* **Brief**: Would you give back exactly the lines from the line with "Expert: No, it" through the end of the entries below, both included, but none of the pictures?

* **Dataset extract**:
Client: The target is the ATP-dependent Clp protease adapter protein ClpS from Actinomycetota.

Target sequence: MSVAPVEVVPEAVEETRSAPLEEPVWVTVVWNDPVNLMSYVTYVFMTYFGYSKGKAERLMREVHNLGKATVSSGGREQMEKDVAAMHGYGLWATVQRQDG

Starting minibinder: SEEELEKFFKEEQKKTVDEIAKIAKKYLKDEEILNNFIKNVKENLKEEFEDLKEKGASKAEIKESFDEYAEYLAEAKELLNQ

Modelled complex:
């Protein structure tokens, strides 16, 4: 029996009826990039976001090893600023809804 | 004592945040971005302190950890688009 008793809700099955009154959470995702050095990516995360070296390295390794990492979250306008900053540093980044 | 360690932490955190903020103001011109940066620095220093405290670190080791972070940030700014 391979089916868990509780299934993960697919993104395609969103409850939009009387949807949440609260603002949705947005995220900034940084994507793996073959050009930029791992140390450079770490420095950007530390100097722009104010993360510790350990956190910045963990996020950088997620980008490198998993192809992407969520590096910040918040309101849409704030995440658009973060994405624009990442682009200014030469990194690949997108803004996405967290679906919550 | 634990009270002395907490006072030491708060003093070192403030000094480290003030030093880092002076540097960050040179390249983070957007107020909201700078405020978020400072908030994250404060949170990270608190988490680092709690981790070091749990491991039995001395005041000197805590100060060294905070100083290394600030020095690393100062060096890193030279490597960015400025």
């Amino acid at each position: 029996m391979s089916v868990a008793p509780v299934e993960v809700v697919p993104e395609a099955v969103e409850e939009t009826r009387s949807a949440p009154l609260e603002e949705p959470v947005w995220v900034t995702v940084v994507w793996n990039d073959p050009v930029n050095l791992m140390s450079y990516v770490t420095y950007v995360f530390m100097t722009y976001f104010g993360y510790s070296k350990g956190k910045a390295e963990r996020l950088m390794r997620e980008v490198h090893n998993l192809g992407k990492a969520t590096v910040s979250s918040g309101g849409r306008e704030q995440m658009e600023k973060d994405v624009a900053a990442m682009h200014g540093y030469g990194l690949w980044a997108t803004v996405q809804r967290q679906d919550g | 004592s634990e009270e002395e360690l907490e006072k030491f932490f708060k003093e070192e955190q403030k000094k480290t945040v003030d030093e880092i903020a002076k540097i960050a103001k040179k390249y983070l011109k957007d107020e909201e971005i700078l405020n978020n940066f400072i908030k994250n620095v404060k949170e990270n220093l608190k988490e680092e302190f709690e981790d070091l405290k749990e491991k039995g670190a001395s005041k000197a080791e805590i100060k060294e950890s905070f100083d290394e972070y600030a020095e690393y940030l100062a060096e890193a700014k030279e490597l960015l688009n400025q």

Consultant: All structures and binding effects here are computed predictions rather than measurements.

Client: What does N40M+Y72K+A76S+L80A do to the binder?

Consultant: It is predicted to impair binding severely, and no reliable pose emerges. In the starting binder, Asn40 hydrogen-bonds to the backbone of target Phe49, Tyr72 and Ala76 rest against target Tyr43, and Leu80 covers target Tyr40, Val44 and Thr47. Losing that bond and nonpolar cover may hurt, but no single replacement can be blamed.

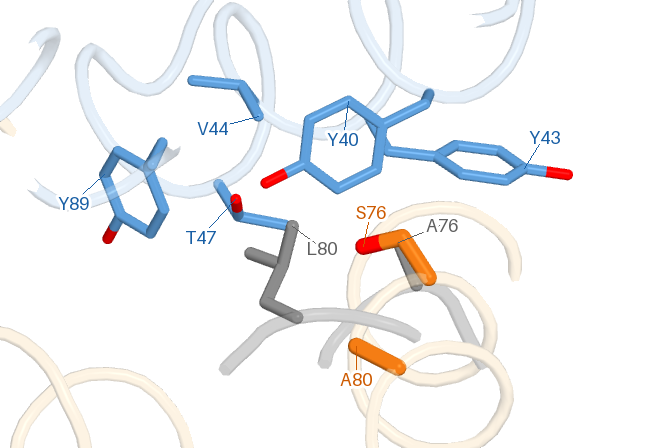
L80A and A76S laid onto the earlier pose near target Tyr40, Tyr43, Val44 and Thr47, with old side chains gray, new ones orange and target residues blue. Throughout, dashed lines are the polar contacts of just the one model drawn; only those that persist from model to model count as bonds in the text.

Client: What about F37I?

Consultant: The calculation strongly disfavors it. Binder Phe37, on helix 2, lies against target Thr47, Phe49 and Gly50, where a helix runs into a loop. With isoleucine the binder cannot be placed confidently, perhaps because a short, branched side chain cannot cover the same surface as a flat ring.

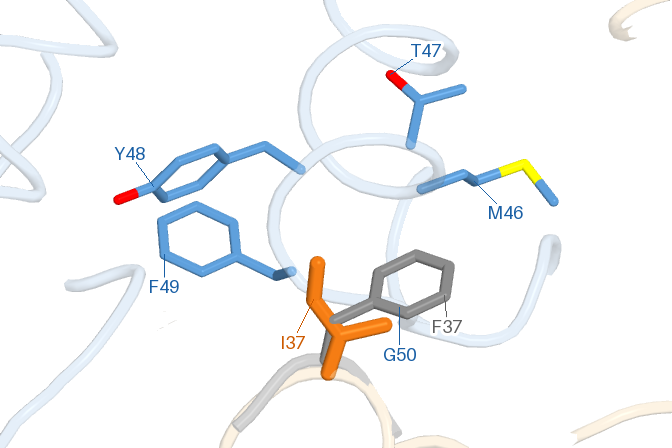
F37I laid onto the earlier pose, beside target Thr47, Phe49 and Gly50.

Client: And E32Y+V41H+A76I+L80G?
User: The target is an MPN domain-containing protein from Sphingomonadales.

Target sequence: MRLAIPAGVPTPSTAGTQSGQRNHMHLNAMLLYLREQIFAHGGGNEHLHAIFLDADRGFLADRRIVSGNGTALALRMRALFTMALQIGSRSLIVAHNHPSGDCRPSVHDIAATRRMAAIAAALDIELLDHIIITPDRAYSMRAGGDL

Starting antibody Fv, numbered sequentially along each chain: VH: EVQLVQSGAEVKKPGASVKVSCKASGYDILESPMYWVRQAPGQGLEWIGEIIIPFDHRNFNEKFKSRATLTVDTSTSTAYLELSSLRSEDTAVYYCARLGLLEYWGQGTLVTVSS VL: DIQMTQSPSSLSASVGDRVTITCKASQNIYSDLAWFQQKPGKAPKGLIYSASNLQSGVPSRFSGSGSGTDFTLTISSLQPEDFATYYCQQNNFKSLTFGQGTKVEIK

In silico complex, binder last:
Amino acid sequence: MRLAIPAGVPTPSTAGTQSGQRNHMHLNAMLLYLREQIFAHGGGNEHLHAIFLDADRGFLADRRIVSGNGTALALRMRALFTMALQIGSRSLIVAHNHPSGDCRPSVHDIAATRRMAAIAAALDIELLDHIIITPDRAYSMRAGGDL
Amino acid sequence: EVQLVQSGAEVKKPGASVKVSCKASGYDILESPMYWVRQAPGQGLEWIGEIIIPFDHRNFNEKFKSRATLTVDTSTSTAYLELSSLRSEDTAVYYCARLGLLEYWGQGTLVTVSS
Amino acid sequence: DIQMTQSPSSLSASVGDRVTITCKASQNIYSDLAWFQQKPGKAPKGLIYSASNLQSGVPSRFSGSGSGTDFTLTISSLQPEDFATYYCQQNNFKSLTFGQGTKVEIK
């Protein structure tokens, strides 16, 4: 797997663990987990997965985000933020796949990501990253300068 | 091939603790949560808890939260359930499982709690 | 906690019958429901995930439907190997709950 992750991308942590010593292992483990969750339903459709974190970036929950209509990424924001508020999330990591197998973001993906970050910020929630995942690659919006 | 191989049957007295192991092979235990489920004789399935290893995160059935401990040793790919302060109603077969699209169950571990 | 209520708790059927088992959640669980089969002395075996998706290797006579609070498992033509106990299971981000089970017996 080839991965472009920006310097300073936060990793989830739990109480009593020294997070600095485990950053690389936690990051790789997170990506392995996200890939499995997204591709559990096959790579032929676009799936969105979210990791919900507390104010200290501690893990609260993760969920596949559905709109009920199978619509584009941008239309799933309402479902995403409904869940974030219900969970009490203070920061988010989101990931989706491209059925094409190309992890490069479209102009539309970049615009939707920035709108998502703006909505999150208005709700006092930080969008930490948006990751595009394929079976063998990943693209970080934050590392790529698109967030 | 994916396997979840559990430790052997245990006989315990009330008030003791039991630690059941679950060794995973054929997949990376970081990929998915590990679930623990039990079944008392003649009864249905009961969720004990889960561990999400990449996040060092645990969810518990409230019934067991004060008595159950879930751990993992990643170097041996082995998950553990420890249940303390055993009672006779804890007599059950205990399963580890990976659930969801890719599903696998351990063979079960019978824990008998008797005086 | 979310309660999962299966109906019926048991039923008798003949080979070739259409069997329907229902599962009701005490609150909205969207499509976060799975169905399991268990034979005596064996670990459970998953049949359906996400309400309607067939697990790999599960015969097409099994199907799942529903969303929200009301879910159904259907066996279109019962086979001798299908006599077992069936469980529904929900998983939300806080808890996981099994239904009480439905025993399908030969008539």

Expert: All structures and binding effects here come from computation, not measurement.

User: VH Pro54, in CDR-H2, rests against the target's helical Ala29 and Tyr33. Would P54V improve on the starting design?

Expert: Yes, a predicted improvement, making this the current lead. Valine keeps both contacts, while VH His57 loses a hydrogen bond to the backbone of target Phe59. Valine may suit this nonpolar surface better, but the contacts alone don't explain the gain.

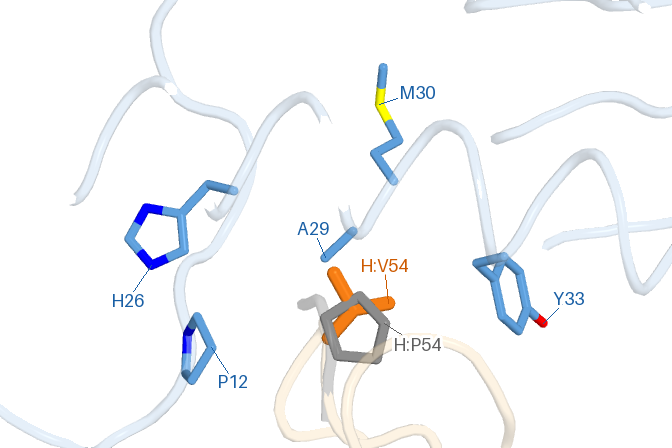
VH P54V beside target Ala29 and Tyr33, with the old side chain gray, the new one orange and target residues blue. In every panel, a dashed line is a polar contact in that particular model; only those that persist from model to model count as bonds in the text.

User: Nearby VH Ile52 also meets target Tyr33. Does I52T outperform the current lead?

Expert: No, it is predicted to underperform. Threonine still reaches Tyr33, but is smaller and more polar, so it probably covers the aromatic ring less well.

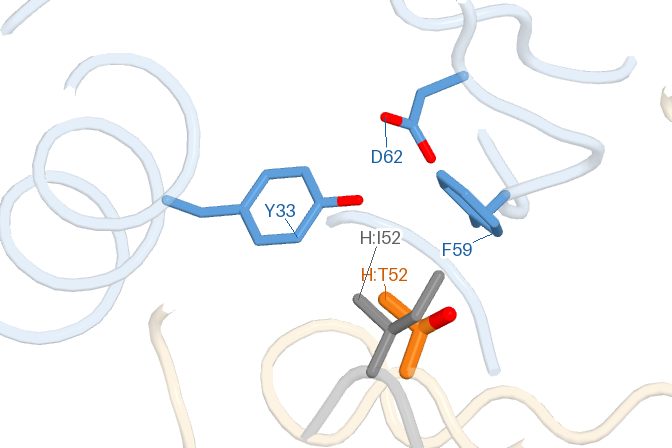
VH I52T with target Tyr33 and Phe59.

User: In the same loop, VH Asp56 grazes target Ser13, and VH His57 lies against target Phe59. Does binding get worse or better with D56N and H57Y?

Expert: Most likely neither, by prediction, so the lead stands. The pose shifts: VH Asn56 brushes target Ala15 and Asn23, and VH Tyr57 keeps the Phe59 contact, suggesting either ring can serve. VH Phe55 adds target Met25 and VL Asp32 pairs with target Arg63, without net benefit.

* **Solution for this problem**:
Expert: No, it is predicted to underperform. Threonine still reaches Tyr33, but is smaller and more polar, so it probably covers the aromatic ring less well.

VH I52T with target Tyr33 and Phe59.

User: In the same loop, VH Asp56 grazes target Ser13, and VH His57 lies against target Phe59. Does binding get worse or better with D56N and H57Y?

Expert: Most likely neither, by prediction, so the lead stands. The pose shifts: VH Asn56 brushes target Ala15 and Asn23, and VH Tyr57 keeps the Phe59 contact, suggesting either ring can serve. VH Phe55 adds target Met25 and VL Asp32 pairs with target Arg63, without net benefit.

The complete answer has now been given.